How does this ESEER rating compare to EER and SEER ratings?

Converting ESEER to EER and SEER (Is it even possible?)

Whenever we are looking at EER vs ESEER or SEER vs ESEER rating, we want to get a general idea of ​​how energy efficient this 15 ESEER rated air conditioner is.

That means we want to convert ESEER to EER or to convert ESEER to SEER Because we are more familiar with EER and SEER.

However, it is important to understand that Impossible To convert ESEER rating to EER or SEER directly.

This is because EER and SEER are measured in only 1 ideal position.
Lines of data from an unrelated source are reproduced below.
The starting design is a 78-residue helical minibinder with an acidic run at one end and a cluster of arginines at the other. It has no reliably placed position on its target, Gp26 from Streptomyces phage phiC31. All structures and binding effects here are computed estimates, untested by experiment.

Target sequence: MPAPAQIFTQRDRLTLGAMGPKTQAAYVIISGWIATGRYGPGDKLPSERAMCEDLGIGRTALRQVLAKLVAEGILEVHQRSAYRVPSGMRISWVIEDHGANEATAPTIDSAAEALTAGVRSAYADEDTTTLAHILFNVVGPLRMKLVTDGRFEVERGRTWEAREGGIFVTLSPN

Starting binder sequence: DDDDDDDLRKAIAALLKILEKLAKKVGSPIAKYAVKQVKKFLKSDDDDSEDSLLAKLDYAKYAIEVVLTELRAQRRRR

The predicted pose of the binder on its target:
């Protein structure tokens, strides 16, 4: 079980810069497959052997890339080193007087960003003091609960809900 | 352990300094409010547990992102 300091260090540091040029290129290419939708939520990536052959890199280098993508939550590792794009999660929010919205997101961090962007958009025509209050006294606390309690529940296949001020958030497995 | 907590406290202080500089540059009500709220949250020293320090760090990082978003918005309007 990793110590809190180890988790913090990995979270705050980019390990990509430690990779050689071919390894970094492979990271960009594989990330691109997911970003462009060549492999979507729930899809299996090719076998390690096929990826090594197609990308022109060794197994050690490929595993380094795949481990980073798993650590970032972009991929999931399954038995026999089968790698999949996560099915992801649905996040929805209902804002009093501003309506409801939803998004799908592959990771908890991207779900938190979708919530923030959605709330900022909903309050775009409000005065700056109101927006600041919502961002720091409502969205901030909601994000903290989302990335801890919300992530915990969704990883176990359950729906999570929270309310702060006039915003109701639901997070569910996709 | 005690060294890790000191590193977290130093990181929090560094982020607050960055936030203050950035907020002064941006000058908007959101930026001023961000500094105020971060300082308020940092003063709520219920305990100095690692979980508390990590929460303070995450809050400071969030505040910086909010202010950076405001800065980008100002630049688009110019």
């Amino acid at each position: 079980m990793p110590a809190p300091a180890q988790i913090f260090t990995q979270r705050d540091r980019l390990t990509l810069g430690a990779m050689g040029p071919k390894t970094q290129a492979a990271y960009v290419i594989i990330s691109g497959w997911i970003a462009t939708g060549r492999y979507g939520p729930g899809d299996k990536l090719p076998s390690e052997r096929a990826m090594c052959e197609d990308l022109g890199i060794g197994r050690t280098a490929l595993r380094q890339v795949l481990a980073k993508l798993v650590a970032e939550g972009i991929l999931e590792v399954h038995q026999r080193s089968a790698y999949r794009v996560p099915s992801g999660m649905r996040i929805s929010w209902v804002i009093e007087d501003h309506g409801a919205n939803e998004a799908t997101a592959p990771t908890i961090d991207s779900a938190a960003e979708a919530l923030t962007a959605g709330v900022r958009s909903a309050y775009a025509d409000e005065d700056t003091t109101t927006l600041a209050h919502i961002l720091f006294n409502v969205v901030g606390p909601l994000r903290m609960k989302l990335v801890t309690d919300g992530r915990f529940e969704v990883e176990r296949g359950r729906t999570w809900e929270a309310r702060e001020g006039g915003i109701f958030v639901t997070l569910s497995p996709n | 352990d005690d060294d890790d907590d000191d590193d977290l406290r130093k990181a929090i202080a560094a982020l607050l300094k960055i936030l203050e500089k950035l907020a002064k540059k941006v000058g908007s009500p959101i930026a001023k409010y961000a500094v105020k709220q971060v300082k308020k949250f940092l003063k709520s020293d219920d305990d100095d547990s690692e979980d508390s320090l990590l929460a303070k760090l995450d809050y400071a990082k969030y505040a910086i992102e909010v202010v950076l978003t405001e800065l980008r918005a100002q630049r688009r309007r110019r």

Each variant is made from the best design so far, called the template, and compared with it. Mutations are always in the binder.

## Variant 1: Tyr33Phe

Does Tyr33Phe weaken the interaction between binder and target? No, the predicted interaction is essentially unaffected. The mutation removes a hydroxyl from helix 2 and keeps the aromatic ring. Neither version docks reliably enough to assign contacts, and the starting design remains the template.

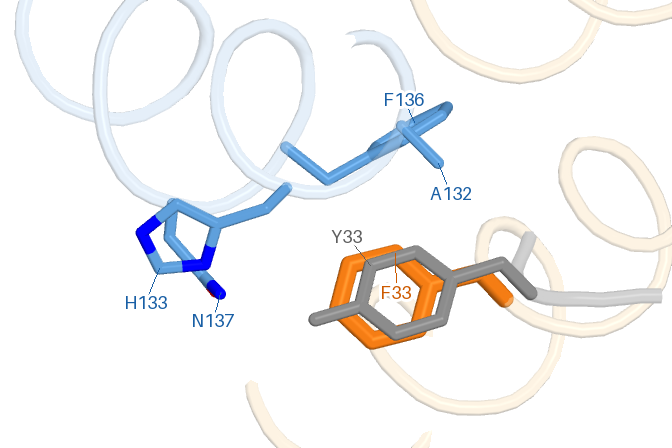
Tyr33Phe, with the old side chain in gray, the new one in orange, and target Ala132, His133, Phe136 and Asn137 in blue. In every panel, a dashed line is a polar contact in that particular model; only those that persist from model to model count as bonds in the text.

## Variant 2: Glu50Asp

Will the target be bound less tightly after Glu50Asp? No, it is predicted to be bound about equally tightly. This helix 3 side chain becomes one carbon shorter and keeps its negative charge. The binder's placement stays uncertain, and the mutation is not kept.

In contrast, ESEER is measured at 4 different test conditions (35°C, 30°C, 25°C, 20°C). Comparing EER or SEER with ESEER is like comparing apples and oranges.

This means that the ESEER rating is a stand-alone energy efficiency metric for the air conditioner. We have to make a habit of comparing different air conditioners based on ESEER. Or is this also the case?

The IEER rating is equal to the ESEER rating. The IEER is slowly but steadily replacing the old EER rating and even the new SEER rating.

However, we do not see ESEER equally replacing EER and SEER in Europe.

Only time will tell which AC energy efficiency metric we’re going to use primarily in the future. Despite ESEER being the most complete and accurate metric for real-climate energy efficiency of AC units, it does not currently actually appear on the specification sheets of modern air conditioners.

Hopefully, you now have a better understanding of what the ESSER rating means and the extent to which it estimates the energy efficiency of various air conditioning systems.